Electric all-wheel drive systems
Even though electric all-wheel drive systems can have a significant impact on parasitic losses, the Frost & Sullivan report predicts they will be limited to use primarily on hybrid models.
“Basically, in a traditional all-wheel drive system, power from the engine is being delivered to the front wheels and/or the rear wheels, and when the system takes a wheel slip the power is transferred to the follower axle – the front or the rear axle. This is done by putting the power through a couple of shafts to a coupling mechanism and to a transfer case, which means a lot of unnecessary losses trying to spin a lot of parts in the driveline system,” explains Chandrasekar.
“These parasitic losses can be overcome by the E-all-wheel-drive system, by fitting an electric motor on the front axle or the rear axle. For example, on the Audi Q5 the motor powers the car and when required, the electric motor works in sync with the front axle to provide extra power when it’s needed, to pull up a hill for example. This means you can downsize the engine and the electric motor will give assistance when the power is required, and there are no mechanical connections or parts to spin in the axle. So there is only the electric motor which is powering the set of wheels,” explains Chandrasekar.

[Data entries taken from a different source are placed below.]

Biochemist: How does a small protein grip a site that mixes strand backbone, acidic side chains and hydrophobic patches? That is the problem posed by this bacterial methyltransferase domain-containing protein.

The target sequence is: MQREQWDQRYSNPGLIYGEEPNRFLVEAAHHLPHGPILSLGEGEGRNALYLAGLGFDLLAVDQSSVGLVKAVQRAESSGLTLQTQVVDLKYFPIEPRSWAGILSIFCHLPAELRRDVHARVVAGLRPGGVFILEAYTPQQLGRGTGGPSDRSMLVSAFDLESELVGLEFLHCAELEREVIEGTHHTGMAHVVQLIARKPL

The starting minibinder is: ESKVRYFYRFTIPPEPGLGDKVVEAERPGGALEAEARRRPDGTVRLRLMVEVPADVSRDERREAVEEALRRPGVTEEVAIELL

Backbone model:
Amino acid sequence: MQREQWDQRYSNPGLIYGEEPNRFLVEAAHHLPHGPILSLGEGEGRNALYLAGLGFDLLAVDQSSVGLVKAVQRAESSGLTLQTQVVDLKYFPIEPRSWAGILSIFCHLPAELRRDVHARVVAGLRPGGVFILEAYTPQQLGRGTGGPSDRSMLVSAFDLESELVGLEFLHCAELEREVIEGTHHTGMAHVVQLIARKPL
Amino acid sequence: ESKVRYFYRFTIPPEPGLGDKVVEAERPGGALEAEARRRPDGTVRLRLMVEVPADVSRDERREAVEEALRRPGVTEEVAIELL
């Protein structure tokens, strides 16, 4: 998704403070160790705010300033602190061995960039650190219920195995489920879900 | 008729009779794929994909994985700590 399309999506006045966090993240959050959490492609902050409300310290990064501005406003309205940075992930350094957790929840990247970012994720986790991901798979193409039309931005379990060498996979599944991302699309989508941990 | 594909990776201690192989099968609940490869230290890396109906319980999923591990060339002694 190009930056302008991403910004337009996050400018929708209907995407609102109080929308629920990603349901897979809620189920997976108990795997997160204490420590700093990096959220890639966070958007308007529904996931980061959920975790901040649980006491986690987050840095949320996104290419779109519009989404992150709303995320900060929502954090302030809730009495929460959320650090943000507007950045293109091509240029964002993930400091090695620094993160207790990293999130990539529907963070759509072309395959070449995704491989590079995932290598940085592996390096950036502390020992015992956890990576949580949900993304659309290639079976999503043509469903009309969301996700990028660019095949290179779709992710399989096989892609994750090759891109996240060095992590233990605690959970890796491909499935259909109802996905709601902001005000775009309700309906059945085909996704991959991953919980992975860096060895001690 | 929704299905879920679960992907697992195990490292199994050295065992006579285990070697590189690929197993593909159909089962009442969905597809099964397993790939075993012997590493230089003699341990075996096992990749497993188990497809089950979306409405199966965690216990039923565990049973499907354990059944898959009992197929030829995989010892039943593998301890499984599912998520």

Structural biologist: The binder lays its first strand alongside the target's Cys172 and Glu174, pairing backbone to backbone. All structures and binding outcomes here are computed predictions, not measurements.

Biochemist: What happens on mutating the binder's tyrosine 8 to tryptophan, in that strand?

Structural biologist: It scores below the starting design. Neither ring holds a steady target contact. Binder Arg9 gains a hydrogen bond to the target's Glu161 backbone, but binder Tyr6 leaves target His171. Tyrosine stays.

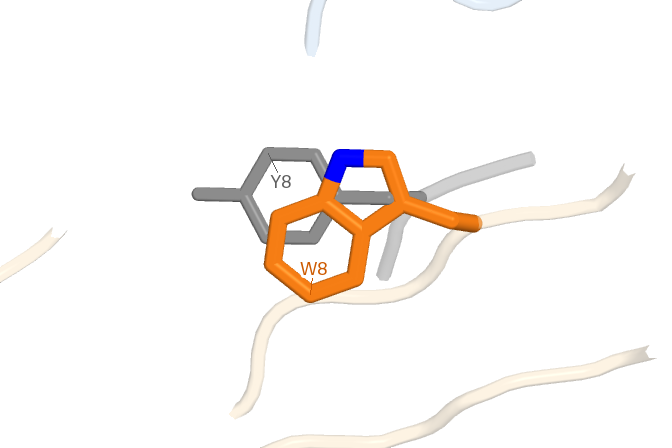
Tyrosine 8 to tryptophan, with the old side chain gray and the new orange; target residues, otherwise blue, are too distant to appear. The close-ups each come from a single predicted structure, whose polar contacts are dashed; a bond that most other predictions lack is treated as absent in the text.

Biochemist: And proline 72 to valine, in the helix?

“In terms of in-wheel motors, it’s been talked about in the industry for a really long time, but we don’t see any application for it, although prototypes are out there. The question is who is going to buy the car, and cost is going to be a limiting factor.

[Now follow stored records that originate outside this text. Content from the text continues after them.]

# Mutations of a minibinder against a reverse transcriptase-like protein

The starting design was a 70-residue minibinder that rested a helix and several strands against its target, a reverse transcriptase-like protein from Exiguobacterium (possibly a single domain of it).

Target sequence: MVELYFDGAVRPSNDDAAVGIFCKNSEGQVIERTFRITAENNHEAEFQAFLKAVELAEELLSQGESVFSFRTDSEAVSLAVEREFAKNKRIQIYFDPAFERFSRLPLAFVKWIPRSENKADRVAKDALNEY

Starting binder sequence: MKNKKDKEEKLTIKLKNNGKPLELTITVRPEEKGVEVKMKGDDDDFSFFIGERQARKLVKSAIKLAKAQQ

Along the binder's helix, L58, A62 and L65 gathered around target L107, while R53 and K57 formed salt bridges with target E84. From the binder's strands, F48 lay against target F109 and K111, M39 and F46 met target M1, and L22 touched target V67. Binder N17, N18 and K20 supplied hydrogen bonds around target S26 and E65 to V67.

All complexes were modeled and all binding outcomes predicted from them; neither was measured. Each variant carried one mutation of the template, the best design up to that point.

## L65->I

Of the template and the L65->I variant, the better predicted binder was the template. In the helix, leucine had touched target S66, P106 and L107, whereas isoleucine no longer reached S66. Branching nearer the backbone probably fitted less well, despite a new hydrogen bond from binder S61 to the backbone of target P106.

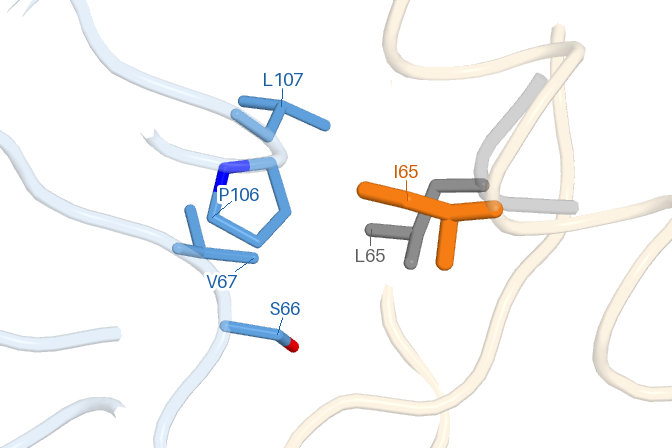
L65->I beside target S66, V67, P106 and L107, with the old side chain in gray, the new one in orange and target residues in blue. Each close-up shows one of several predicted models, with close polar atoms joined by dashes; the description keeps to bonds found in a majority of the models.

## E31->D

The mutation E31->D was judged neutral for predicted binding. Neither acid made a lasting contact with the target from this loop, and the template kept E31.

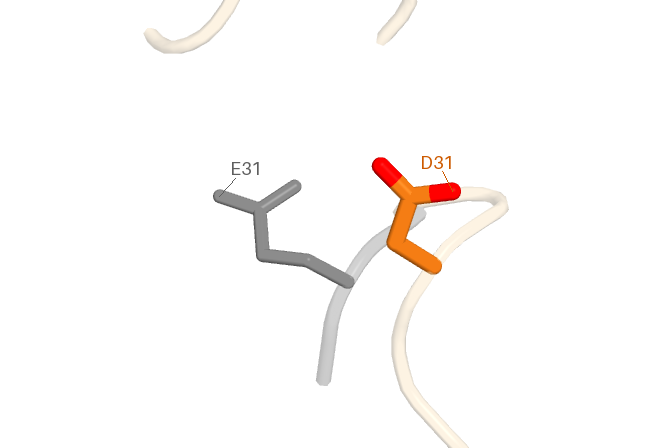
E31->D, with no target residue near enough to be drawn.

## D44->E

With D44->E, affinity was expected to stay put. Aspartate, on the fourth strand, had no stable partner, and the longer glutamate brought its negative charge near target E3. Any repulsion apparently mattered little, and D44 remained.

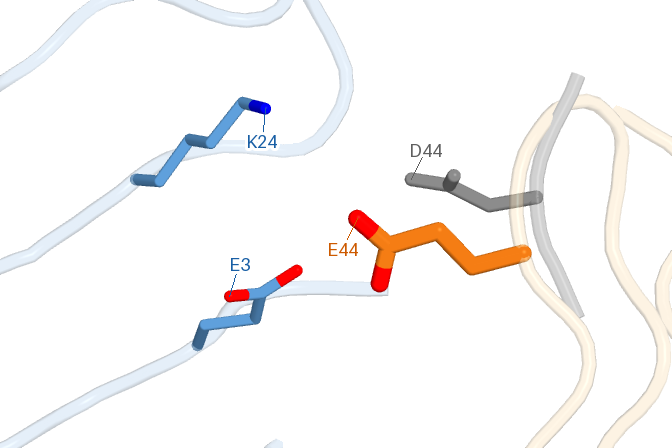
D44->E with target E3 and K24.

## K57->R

“From my analysis, in-wheel motors will not be coming into the market any time soon. But we will see the axle-split hybrids where there is some connection between the axles and the wheels – the front axle being powered by the engine and the rear axle being powered by an electric motor. That is the only kind of architecture that I think we will see. The BMW I8 is an axle-split hybrid system…that is an all-wheel drive system. And you have your Audi Q 5 that is an axle split hybrid,” says Chandrasekar.
As long as OEMs continue to strive for improvements in traction and fuel economy, jobbers can rest assured that their driveline parts list will continue to grow as these vehicles begin making their way into independent repair shops for driveline service on a regular basis. And it’s a good bet that many will be in sooner rather than later.